**DIRECTIONS:** Without carrying over a single picture, write out the records below exactly.

*** Opening DATA RECORDS ***

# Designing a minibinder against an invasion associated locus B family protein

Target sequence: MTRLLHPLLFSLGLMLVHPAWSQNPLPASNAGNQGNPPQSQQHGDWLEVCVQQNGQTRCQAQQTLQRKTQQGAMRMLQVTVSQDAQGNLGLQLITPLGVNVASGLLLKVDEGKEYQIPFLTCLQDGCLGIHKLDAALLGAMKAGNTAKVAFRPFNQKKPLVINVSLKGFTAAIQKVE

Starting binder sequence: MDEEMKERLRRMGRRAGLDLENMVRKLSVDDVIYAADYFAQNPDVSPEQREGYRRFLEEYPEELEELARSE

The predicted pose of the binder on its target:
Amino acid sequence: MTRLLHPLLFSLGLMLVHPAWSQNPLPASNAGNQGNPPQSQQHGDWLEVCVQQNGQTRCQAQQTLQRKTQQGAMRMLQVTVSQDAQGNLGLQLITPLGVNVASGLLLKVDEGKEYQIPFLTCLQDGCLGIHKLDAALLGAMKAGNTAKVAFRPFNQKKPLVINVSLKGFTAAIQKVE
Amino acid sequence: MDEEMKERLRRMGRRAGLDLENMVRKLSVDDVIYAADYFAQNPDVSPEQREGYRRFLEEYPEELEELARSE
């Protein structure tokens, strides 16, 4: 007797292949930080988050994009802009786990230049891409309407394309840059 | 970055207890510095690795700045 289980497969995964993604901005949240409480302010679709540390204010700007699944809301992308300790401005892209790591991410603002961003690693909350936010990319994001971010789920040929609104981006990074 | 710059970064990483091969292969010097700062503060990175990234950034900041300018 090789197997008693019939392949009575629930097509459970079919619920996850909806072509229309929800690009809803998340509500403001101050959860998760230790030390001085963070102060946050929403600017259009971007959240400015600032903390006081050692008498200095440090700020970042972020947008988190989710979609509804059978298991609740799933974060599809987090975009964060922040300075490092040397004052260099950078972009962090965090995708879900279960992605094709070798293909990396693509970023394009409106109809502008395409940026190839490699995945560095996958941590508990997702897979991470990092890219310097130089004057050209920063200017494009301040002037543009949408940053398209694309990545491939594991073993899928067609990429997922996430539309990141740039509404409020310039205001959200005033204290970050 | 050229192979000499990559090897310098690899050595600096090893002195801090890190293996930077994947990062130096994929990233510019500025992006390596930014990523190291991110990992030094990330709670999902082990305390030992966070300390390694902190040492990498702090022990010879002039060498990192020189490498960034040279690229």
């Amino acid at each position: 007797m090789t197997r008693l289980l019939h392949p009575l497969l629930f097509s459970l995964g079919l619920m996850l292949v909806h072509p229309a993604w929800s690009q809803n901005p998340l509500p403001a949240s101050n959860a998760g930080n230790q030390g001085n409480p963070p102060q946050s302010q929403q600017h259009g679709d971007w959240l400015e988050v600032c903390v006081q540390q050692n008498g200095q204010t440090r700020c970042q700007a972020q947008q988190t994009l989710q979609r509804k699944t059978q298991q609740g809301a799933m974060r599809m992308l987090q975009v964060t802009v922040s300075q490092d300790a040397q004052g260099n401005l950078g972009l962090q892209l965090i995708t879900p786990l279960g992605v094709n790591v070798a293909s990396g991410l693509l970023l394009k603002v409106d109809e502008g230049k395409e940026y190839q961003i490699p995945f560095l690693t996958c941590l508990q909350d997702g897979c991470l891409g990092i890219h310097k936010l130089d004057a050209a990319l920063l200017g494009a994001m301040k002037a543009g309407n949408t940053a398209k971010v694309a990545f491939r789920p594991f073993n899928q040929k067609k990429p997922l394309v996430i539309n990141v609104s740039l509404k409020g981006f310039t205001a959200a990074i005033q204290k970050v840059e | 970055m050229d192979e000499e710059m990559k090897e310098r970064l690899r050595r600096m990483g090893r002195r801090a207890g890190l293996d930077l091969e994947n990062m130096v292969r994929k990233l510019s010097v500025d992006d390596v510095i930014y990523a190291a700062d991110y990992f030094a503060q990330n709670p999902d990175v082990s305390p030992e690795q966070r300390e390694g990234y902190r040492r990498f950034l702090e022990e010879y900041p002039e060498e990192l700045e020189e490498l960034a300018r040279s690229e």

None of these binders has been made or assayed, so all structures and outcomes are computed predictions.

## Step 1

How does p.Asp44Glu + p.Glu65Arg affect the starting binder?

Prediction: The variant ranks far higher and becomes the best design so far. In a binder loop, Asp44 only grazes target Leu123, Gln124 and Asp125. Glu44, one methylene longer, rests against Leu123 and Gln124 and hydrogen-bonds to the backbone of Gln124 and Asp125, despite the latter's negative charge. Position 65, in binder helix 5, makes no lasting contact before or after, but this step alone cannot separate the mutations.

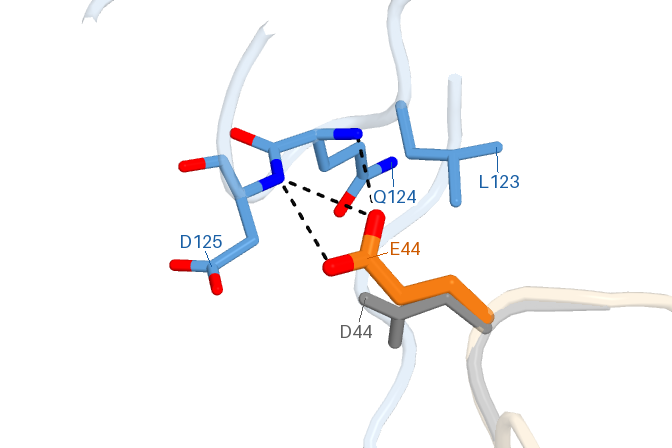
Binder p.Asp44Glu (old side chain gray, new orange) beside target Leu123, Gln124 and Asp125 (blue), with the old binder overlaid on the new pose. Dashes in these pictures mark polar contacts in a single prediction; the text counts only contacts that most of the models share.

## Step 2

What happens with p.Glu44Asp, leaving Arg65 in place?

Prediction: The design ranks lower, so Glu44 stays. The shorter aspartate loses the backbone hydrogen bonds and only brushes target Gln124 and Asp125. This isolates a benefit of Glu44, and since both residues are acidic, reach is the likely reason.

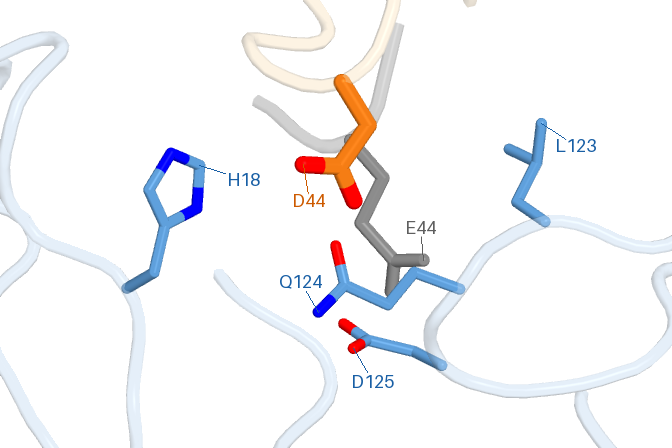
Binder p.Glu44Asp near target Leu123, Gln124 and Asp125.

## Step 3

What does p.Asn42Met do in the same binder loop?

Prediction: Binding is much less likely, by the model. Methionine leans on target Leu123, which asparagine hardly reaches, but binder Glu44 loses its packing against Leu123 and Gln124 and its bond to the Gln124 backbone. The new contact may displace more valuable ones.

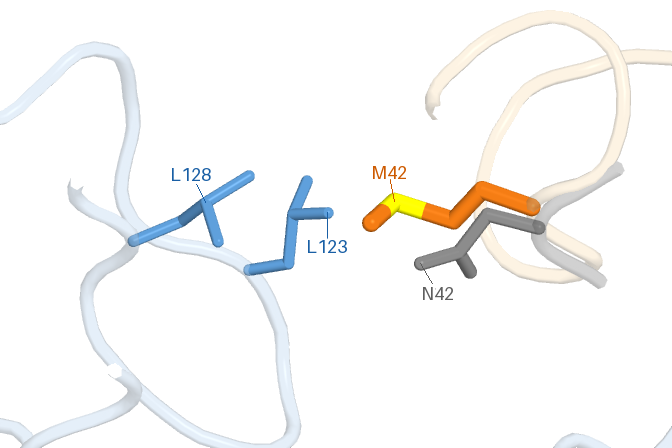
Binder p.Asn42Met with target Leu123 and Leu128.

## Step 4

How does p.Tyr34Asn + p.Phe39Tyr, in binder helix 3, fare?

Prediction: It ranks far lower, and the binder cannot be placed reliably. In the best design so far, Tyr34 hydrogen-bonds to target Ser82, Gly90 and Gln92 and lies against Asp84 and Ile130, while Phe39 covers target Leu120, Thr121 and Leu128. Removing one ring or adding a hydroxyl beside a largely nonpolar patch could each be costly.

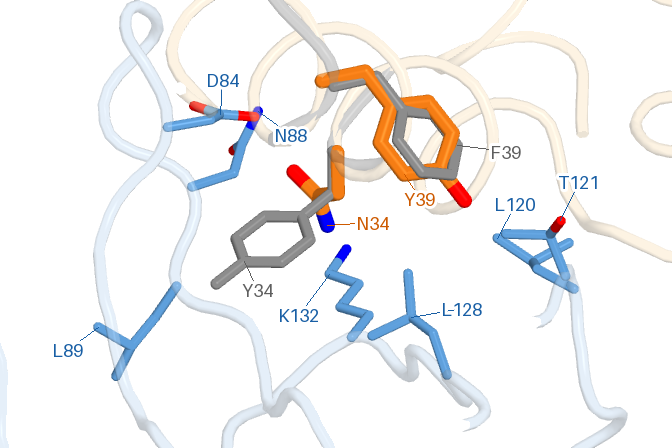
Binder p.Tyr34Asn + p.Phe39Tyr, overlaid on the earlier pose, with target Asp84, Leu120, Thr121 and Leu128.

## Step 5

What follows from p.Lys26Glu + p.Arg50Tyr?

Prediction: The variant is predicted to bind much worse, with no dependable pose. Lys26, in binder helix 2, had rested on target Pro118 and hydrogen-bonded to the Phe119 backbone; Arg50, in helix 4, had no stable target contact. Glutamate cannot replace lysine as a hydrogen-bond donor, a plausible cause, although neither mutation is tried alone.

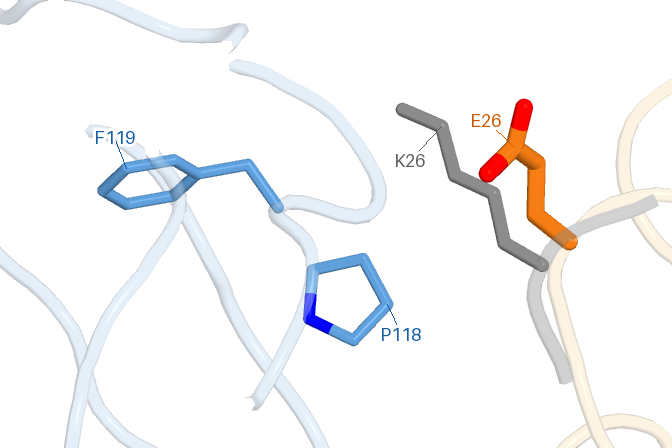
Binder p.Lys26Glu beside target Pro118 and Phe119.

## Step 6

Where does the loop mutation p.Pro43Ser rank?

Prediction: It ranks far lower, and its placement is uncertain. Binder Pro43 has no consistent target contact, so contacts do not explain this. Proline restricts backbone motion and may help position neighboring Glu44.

*** Closing DATA RECORDS ***

**OUTPUT BELOW:**
# Designing a minibinder against an invasion associated locus B family protein

Target sequence: MTRLLHPLLFSLGLMLVHPAWSQNPLPASNAGNQGNPPQSQQHGDWLEVCVQQNGQTRCQAQQTLQRKTQQGAMRMLQVTVSQDAQGNLGLQLITPLGVNVASGLLLKVDEGKEYQIPFLTCLQDGCLGIHKLDAALLGAMKAGNTAKVAFRPFNQKKPLVINVSLKGFTAAIQKVE

Starting binder sequence: MDEEMKERLRRMGRRAGLDLENMVRKLSVDDVIYAADYFAQNPDVSPEQREGYRRFLEEYPEELEELARSE

The predicted pose of the binder on its target:
Amino acid sequence: MTRLLHPLLFSLGLMLVHPAWSQNPLPASNAGNQGNPPQSQQHGDWLEVCVQQNGQTRCQAQQTLQRKTQQGAMRMLQVTVSQDAQGNLGLQLITPLGVNVASGLLLKVDEGKEYQIPFLTCLQDGCLGIHKLDAALLGAMKAGNTAKVAFRPFNQKKPLVINVSLKGFTAAIQKVE
Amino acid sequence: MDEEMKERLRRMGRRAGLDLENMVRKLSVDDVIYAADYFAQNPDVSPEQREGYRRFLEEYPEELEELARSE
């Protein structure tokens, strides 16, 4: 007797292949930080988050994009802009786990230049891409309407394309840059 | 970055207890510095690795700045 289980497969995964993604901005949240409480302010679709540390204010700007699944809301992308300790401005892209790591991410603002961003690693909350936010990319994001971010789920040929609104981006990074 | 710059970064990483091969292969010097700062503060990175990234950034900041300018 090789197997008693019939392949009575629930097509459970079919619920996850909806072509229309929800690009809803998340509500403001101050959860998760230790030390001085963070102060946050929403600017259009971007959240400015600032903390006081050692008498200095440090700020970042972020947008988190989710979609509804059978298991609740799933974060599809987090975009964060922040300075490092040397004052260099950078972009962090965090995708879900279960992605094709070798293909990396693509970023394009409106109809502008395409940026190839490699995945560095996958941590508990997702897979991470990092890219310097130089004057050209920063200017494009301040002037543009949408940053398209694309990545491939594991073993899928067609990429997922996430539309990141740039509404409020310039205001959200005033204290970050 | 050229192979000499990559090897310098690899050595600096090893002195801090890190293996930077994947990062130096994929990233510019500025992006390596930014990523190291991110990992030094990330709670999902082990305390030992966070300390390694902190040492990498702090022990010879002039060498990192020189490498960034040279690229």
């Amino acid at each position: 007797m090789t197997r008693l289980l019939h392949p009575l497969l629930f097509s459970l995964g079919l619920m996850l292949v909806h072509p229309a993604w929800s690009q809803n901005p998340l509500p403001a949240s101050n959860a998760g930080n230790q030390g001085n409480p963070p102060q946050s302010q929403q600017h259009g679709d971007w959240l400015e988050v600032c903390v006081q540390q050692n008498g200095q204010t440090r700020c970042q700007a972020q947008q988190t994009l989710q979609r509804k699944t059978q298991q609740g809301a799933m974060r599809m992308l987090q975009v964060t802009v922040s300075q490092d300790a040397q004052g260099n401005l950078g972009l962090q892209l965090i995708t879900p786990l279960g992605v094709n790591v070798a293909s990396g991410l693509l970023l394009k603002v409106d109809e502008g230049k395409e940026y190839q961003i490699p995945f560095l690693t996958c941590l508990q909350d997702g897979c991470l891409g990092i890219h310097k936010l130089d004057a050209a990319l920063l200017g494009a994001m301040k002037a543009g309407n949408t940053a398209k971010v694309a990545f491939r789920p594991f073993n899928q040929k067609k990429p997922l394309v996430i539309n990141v609104s740039l509404k409020g981006f310039t205001a959200a990074i005033q204290k970050v840059e | 970055m050229d192979e000499e710059m990559k090897e310098r970064l690899r050595r600096m990483g090893r002195r801090a207890g890190l293996d930077l091969e994947n990062m130096v292969r994929k990233l510019s010097v500025d992006d390596v510095i930014y990523a190291a700062d991110y990992f030094a503060q990330n709670p999902d990175v082990s305390p030992e690795q966070r300390e390694g990234y902190r040492r990498f950034l702090e022990e010879y900041p002039e060498e990192l700045e020189e490498l960034a300018r040279s690229e």

None of these binders has been made or assayed, so all structures and outcomes are computed predictions.

## Step 1

How does p.Asp44Glu + p.Glu65Arg affect the starting binder?

Prediction: The variant ranks far higher and becomes the best design so far. In a binder loop, Asp44 only grazes target Leu123, Gln124 and Asp125. Glu44, one methylene longer, rests against Leu123 and Gln124 and hydrogen-bonds to the backbone of Gln124 and Asp125, despite the latter's negative charge. Position 65, in binder helix 5, makes no lasting contact before or after, but this step alone cannot separate the mutations.

Binder p.Asp44Glu (old side chain gray, new orange) beside target Leu123, Gln124 and Asp125 (blue), with the old binder overlaid on the new pose. Dashes in these pictures mark polar contacts in a single prediction; the text counts only contacts that most of the models share.

## Step 2

What happens with p.Glu44Asp, leaving Arg65 in place?

Prediction: The design ranks lower, so Glu44 stays. The shorter aspartate loses the backbone hydrogen bonds and only brushes target Gln124 and Asp125. This isolates a benefit of Glu44, and since both residues are acidic, reach is the likely reason.

Binder p.Glu44Asp near target Leu123, Gln124 and Asp125.

## Step 3

What does p.Asn42Met do in the same binder loop?

Prediction: Binding is much less likely, by the model. Methionine leans on target Leu123, which asparagine hardly reaches, but binder Glu44 loses its packing against Leu123 and Gln124 and its bond to the Gln124 backbone. The new contact may displace more valuable ones.

Binder p.Asn42Met with target Leu123 and Leu128.

## Step 4

How does p.Tyr34Asn + p.Phe39Tyr, in binder helix 3, fare?

Prediction: It ranks far lower, and the binder cannot be placed reliably. In the best design so far, Tyr34 hydrogen-bonds to target Ser82, Gly90 and Gln92 and lies against Asp84 and Ile130, while Phe39 covers target Leu120, Thr121 and Leu128. Removing one ring or adding a hydroxyl beside a largely nonpolar patch could each be costly.

Binder p.Tyr34Asn + p.Phe39Tyr, overlaid on the earlier pose, with target Asp84, Leu120, Thr121 and Leu128.

## Step 5

What follows from p.Lys26Glu + p.Arg50Tyr?

Prediction: The variant is predicted to bind much worse, with no dependable pose. Lys26, in binder helix 2, had rested on target Pro118 and hydrogen-bonded to the Phe119 backbone; Arg50, in helix 4, had no stable target contact. Glutamate cannot replace lysine as a hydrogen-bond donor, a plausible cause, although neither mutation is tried alone.

Binder p.Lys26Glu beside target Pro118 and Phe119.

## Step 6

Where does the loop mutation p.Pro43Ser rank?

Prediction: It ranks far lower, and its placement is uncertain. Binder Pro43 has no consistent target contact, so contacts do not explain this. Proline restricts backbone motion and may help position neighboring Glu44.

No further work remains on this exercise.